I'm going to put it in all caps, for emphasis: OUR WORDS CARRY MUCH MORE WEIGHT THAN WE KNOW. These people are in a crisis, and our words, whether positively or negatively recieved, are greatly magnified to the patient/family.
Speaking of which, I am not outside of contacting a patient's primary care physician (of course with the pt's permission) and speaking with them regarding the patient's condition and the need for transport vs follow up in the PCP's office. PCP's seem to very much appreciate that from EMS providers, and I feel that we as EMS providers need to involve the patient's PCP in transport decisions where there is not an urgent matter to be attended to and time is permitting. I also wont leave a diabetic with a hypoglycemic episode until I've made a follow up appointment with either their PCP or their endocrinologist.
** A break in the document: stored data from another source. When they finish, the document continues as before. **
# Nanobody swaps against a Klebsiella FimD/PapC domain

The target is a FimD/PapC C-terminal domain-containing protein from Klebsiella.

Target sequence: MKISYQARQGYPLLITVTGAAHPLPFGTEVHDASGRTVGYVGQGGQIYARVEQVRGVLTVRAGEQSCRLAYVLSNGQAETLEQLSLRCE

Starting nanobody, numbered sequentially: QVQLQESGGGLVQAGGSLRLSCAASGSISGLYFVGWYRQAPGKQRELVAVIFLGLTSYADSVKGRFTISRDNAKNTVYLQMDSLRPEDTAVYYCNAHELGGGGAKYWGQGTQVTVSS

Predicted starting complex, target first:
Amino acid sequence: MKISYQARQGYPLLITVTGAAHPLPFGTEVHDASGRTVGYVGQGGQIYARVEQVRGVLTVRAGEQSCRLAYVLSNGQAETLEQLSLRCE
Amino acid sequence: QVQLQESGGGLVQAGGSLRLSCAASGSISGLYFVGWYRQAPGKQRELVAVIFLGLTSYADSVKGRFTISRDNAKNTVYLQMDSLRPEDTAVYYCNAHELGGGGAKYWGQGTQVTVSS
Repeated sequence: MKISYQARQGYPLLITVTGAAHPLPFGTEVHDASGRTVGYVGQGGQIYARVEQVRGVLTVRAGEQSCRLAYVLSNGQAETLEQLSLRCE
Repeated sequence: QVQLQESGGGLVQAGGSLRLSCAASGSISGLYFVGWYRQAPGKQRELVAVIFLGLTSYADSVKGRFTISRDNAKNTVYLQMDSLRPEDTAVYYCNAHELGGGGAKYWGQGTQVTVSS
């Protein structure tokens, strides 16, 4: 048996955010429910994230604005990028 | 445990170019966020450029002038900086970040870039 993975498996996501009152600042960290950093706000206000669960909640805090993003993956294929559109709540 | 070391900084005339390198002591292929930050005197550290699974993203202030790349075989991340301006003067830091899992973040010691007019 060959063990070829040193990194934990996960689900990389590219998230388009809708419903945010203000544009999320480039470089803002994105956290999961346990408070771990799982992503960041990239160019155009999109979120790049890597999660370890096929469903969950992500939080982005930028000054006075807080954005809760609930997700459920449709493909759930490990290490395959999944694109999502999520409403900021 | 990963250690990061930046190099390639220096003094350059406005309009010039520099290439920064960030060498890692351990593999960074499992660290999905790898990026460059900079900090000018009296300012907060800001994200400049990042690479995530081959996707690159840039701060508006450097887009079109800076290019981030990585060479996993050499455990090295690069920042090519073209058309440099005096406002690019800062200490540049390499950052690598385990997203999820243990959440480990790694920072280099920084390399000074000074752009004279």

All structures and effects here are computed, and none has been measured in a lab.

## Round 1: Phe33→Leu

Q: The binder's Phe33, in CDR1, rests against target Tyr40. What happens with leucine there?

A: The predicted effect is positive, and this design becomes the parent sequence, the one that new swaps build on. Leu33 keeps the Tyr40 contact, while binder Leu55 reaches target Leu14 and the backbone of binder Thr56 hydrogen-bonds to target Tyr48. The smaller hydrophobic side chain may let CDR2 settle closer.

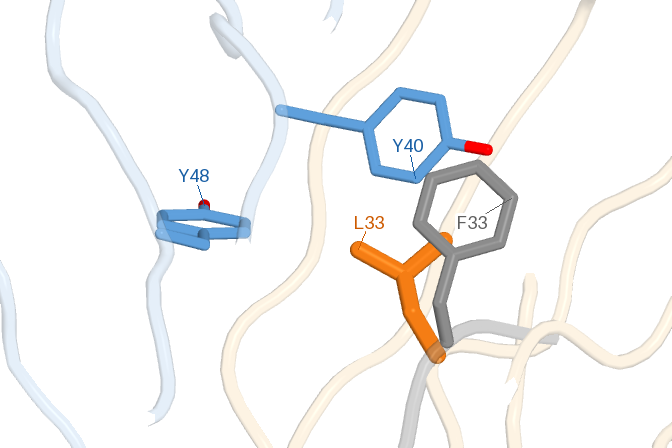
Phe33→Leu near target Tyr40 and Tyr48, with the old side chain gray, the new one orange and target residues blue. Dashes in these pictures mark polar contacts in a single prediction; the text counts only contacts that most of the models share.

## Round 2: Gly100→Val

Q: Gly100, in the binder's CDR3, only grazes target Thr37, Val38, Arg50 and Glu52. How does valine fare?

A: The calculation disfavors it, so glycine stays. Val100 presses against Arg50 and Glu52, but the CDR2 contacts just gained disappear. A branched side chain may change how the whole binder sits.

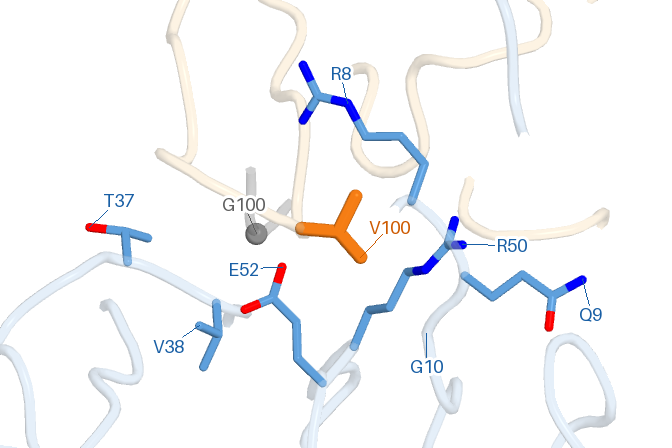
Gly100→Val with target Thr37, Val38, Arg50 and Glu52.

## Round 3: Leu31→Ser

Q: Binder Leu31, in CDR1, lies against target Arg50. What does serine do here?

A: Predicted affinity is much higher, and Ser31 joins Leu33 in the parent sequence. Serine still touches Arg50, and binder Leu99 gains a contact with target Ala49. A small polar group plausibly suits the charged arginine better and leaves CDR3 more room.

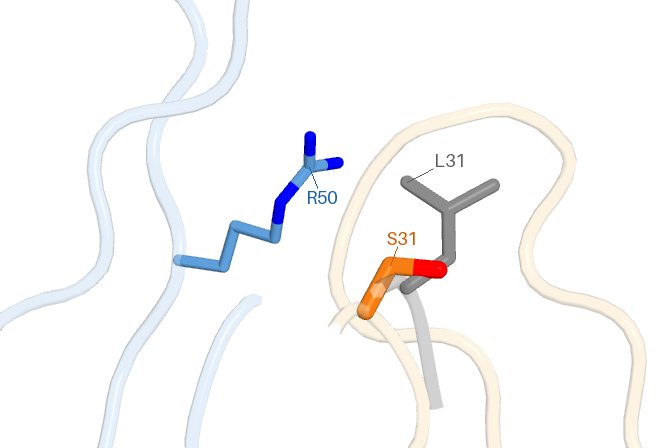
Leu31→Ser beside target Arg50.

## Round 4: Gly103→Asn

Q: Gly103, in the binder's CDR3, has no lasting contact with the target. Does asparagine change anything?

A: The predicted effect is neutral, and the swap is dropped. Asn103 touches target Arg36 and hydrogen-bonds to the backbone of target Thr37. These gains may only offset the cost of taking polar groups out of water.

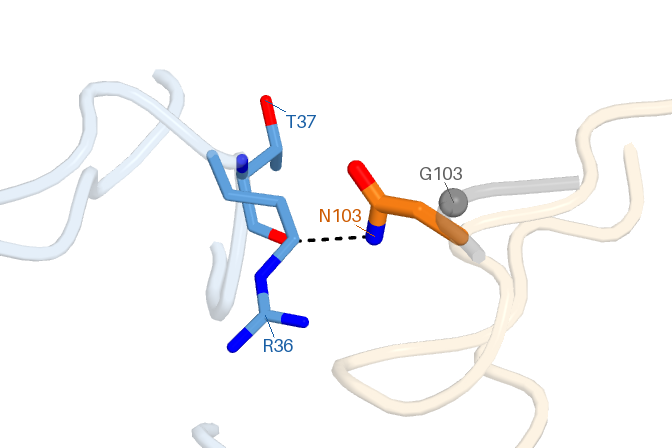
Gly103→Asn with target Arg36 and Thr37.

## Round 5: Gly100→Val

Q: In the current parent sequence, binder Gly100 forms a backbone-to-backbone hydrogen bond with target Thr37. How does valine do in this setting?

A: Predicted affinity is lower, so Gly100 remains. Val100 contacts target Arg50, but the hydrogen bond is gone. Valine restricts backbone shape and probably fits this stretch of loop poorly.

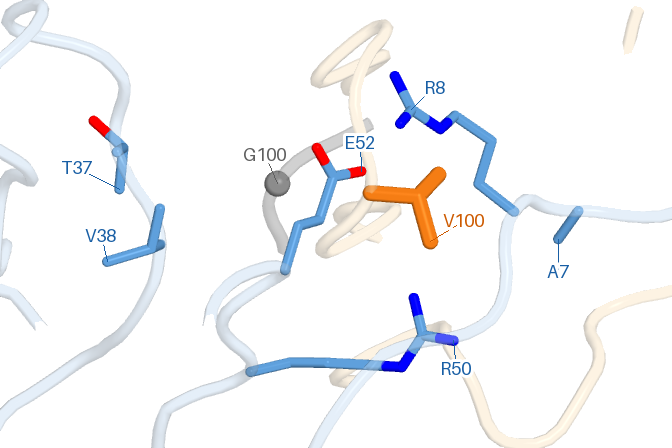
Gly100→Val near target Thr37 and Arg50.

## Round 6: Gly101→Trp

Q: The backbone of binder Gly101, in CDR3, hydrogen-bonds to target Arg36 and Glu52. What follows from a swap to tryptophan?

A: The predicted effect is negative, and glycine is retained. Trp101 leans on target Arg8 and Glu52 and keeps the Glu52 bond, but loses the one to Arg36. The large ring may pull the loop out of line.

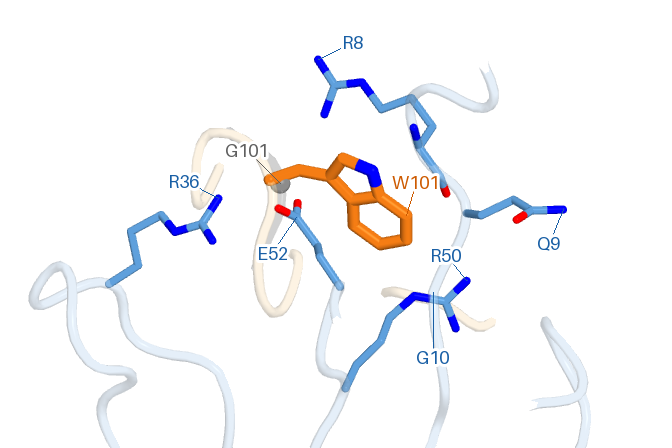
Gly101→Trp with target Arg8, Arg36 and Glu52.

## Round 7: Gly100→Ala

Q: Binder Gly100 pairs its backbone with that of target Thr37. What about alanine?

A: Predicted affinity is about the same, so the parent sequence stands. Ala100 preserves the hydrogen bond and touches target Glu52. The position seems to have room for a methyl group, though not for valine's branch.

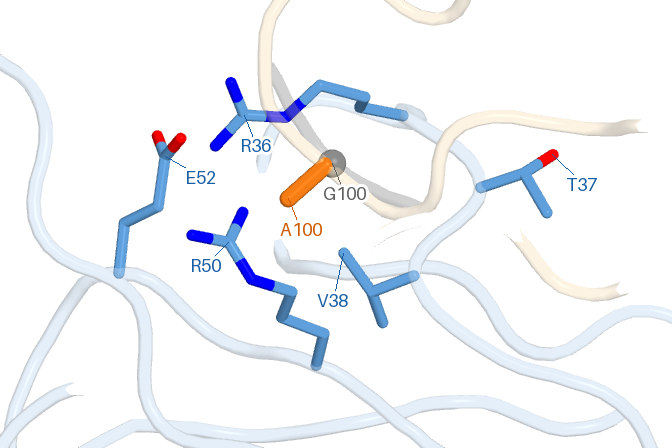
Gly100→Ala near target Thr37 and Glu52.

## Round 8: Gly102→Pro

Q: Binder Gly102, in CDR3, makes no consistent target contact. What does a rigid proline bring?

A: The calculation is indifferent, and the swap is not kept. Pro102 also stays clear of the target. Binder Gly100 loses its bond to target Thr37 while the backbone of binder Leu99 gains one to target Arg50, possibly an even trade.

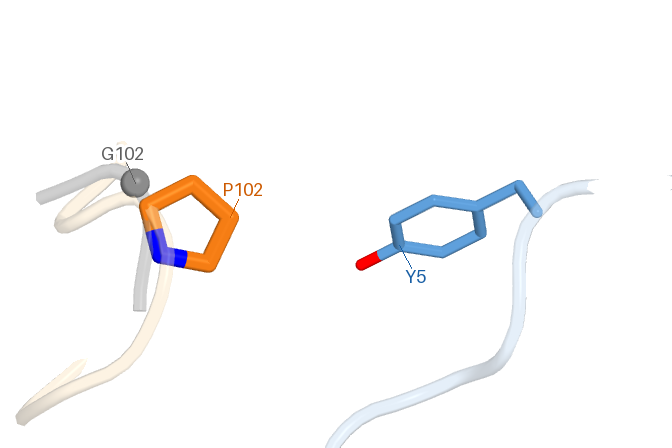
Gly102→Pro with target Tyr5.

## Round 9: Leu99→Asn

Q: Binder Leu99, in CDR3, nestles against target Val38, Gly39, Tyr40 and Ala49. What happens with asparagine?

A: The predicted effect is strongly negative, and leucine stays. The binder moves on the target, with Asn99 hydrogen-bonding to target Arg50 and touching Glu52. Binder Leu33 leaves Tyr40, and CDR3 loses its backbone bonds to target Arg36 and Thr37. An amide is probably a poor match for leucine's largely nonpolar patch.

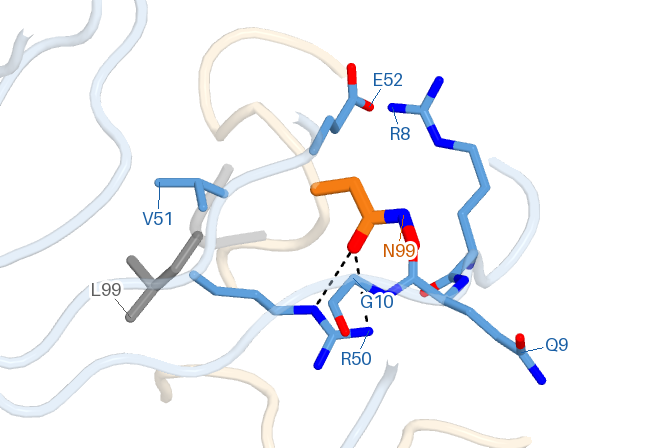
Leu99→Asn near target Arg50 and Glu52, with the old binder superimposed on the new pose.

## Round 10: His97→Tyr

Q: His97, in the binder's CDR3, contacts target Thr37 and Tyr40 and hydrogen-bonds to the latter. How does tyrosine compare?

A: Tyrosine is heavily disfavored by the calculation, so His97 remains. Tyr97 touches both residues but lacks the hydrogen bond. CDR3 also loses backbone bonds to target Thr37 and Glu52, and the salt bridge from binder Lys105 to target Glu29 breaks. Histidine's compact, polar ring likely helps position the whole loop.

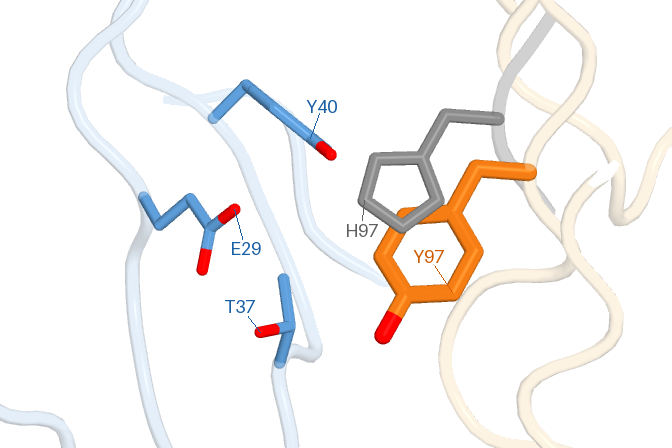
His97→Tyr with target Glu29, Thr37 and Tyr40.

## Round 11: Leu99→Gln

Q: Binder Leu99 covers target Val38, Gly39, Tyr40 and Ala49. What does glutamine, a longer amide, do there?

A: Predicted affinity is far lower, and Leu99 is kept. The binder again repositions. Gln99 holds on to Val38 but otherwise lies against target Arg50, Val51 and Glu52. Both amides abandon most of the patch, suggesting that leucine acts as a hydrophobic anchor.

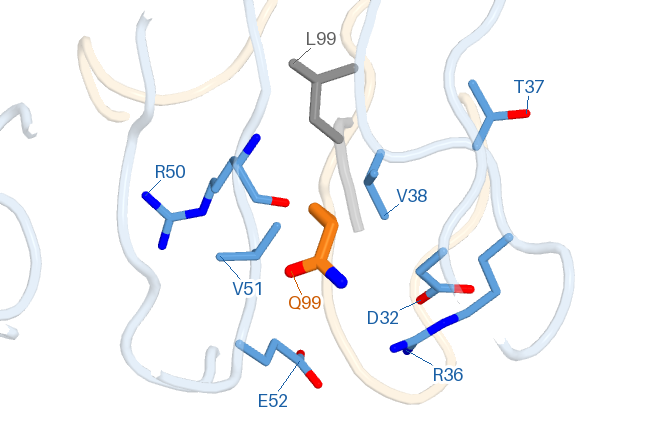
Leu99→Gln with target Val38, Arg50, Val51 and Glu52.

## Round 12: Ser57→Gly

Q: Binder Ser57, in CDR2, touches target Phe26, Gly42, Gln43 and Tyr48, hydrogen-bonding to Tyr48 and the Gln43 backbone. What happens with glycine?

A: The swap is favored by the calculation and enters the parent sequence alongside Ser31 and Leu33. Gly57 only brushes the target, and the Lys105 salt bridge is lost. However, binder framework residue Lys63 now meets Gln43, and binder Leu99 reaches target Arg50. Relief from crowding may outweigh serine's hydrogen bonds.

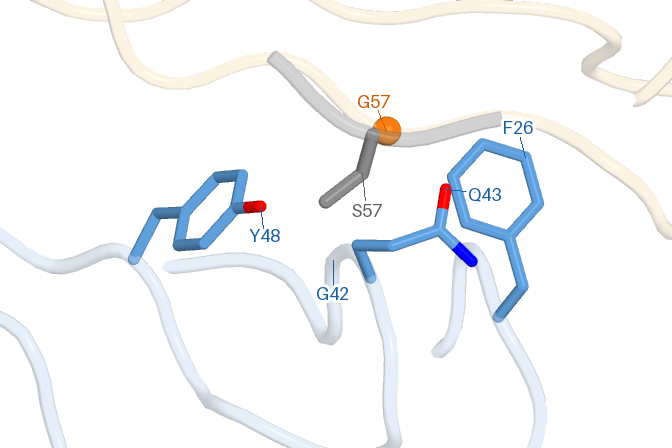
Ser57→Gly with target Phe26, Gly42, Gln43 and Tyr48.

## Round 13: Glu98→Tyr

Im a big believer that if we want to start being respected as medical professionals.. then we need to behave like a medical professional... not a blood hungry heathen...running from call to call looking for the "best" call of the night.
I like your ideas, but they run right along the edge of safe practice. I like talking to the PCP too, but again, I have to stress, our words carry much more weight than we think. If you start to downplay the patient's condition in any way, the doctor will listen to you and believe that. It's absolutely imperative to paint the most conservative picture possible for the patient's safety, if this is the way you want to operate.
Standard behavior among paramedics is to transport diabetics with hypoglycemic episodes to the hospital. I could argue that people in the first hour after a hypoglycemic episode are NOT competent. Have you ever felt that sensation? Try reaching for a thought, through the mud that is your brain, when the medic is saying, OK, let me get you a sandwich and we'll just go on back to the station. Sign here.
It's not always possible for a person to articulate whatever nagging doubts they have about the situation. I had an insulinoma in the placenta during one of my pregnancies. The blood glucose lows were LOW, down to 8-12, frequent, and very annoying. We had to call an ambulance several times before we got the diagnosis. Each time, we (two very competent medics) refused transport, and the medics totally agreed. THAT WAS SO STUPID. What I needed was an ER. But the culture was such that, well, the emergency's over...what do we need to be here for? Right. They needed to be there for the repeat drop in BG, and the seizure that accompanied it, in the car on the way to the hospital. That's what.
Sorry to be preaching. It's not just at you, believe me. This is a soap box I really believe is overlooked in the busy, slightly burnt-out, maybe a little bored, undereducated medics that I encounter in every single type of system out there. Except, ironically enough given the climate on this forum, the well-paid fire-based EMS system I'm familiar with.